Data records
———

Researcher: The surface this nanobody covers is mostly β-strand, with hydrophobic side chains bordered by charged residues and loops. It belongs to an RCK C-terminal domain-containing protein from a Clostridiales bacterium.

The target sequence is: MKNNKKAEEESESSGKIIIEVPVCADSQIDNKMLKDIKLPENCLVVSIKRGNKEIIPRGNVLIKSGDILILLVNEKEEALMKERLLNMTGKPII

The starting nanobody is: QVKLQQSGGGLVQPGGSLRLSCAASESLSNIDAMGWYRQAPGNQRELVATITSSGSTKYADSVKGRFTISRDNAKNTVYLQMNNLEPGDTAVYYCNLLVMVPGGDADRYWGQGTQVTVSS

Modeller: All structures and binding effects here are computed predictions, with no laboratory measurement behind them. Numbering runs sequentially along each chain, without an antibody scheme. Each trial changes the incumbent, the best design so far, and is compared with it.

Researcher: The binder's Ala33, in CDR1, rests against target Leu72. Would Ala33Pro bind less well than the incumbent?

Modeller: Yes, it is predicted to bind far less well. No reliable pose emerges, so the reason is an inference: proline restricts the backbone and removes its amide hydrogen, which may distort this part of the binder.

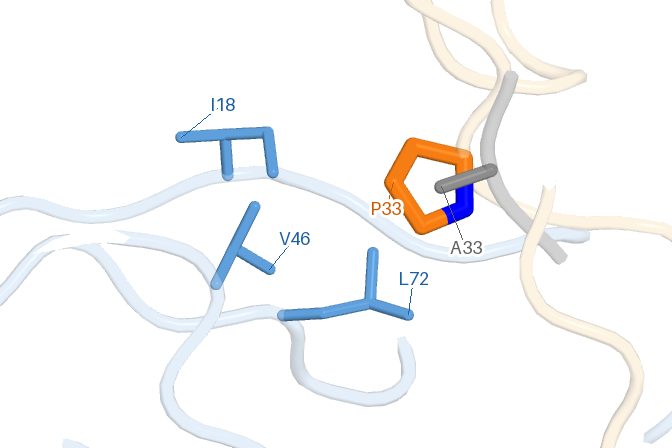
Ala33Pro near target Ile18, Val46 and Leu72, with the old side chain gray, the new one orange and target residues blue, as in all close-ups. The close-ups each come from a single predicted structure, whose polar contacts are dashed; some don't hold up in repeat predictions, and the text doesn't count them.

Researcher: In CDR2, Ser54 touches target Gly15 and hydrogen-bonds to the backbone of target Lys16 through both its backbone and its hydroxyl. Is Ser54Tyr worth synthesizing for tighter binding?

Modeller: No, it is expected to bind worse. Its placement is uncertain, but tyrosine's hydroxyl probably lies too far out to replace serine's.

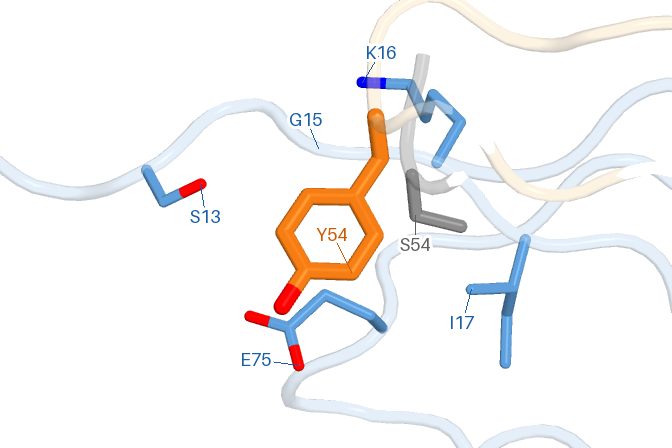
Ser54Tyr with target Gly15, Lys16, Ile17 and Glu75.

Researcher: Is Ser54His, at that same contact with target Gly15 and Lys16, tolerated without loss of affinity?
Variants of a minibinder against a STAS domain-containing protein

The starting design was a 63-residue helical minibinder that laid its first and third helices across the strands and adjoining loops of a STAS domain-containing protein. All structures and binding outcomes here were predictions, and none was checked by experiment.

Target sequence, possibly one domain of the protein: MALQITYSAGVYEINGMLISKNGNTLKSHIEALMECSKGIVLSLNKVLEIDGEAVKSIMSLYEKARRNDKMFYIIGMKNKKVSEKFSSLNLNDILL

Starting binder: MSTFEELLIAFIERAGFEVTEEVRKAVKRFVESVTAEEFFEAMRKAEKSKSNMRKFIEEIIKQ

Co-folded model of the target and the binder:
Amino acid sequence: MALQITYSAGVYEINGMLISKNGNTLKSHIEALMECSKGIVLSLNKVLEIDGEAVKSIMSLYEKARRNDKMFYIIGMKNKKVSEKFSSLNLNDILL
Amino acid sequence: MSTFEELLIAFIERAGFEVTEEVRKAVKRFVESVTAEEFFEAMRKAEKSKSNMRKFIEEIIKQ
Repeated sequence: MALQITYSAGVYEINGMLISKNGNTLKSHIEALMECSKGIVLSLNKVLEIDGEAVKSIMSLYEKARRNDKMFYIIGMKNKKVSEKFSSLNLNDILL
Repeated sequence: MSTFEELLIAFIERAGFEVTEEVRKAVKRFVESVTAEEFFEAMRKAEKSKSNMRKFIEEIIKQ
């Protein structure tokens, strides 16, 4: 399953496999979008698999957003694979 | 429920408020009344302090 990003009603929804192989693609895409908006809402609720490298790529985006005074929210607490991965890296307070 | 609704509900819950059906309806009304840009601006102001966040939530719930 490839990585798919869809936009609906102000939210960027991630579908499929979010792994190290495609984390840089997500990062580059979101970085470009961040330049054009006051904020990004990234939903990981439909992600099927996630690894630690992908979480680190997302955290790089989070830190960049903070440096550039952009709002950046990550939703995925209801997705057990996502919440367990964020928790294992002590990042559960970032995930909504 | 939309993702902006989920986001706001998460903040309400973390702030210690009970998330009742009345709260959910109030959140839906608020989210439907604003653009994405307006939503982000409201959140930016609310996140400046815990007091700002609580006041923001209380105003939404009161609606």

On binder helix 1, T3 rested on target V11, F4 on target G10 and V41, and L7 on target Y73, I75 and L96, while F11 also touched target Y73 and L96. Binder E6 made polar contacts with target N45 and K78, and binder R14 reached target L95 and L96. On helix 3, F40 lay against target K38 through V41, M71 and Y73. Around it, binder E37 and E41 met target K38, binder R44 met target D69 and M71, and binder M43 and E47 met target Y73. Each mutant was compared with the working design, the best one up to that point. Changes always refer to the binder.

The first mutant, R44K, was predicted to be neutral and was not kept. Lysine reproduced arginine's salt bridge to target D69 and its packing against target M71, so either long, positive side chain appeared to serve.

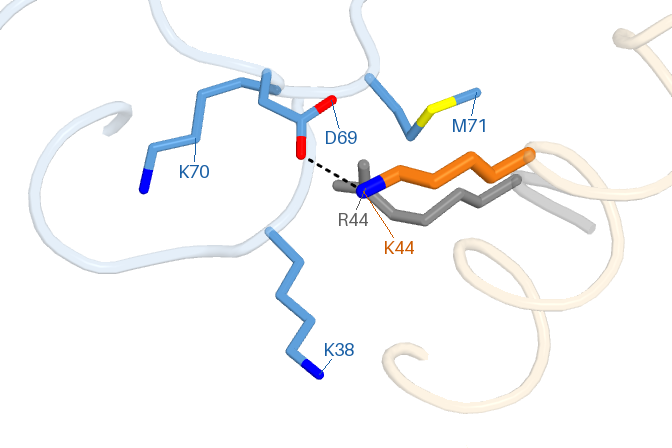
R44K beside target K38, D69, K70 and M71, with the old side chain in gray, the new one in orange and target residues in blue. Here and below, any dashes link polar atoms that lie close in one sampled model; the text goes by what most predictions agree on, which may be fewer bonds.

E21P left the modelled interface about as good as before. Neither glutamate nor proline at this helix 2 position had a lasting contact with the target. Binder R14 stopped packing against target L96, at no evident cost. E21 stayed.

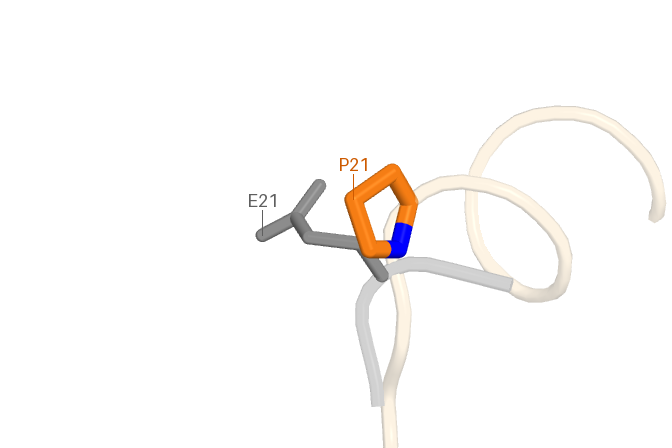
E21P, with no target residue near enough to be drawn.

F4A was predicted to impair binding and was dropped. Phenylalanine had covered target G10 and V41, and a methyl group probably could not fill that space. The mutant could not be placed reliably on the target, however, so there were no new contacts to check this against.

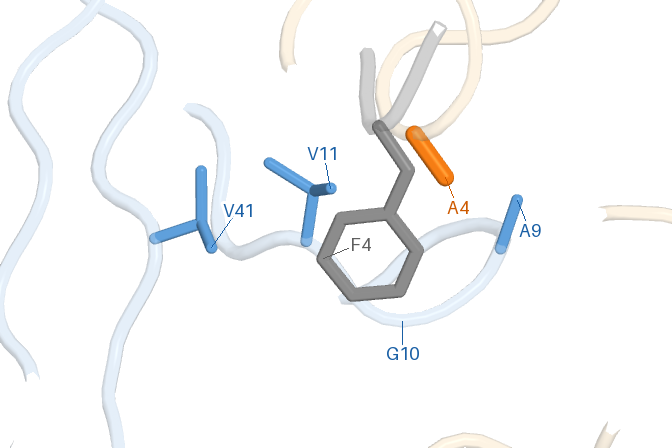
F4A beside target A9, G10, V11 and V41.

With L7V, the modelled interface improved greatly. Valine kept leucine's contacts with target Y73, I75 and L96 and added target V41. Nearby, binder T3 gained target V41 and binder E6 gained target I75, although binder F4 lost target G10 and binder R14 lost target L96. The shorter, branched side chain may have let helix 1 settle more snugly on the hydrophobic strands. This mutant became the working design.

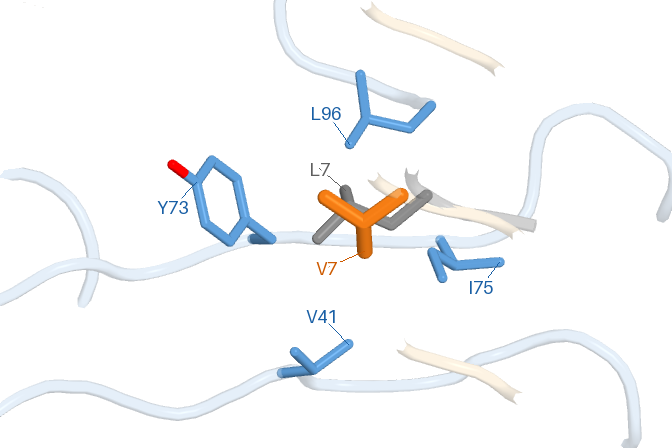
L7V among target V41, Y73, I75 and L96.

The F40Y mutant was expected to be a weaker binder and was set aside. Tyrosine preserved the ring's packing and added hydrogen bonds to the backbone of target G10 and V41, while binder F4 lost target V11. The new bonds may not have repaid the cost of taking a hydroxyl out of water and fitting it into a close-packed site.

———

Search the entries for the string "loops" and collect each line that has it.

Solution
Researcher: The surface this nanobody covers is mostly β-strand, with hydrophobic side chains bordered by charged residues and loops. It belongs to an RCK C-terminal domain-containing protein from a Clostridiales bacterium.
The starting design was a 63-residue helical minibinder that laid its first and third helices across the strands and adjoining loops of a STAS domain-containing protein. All structures and binding outcomes here were predictions, and none was checked by experiment.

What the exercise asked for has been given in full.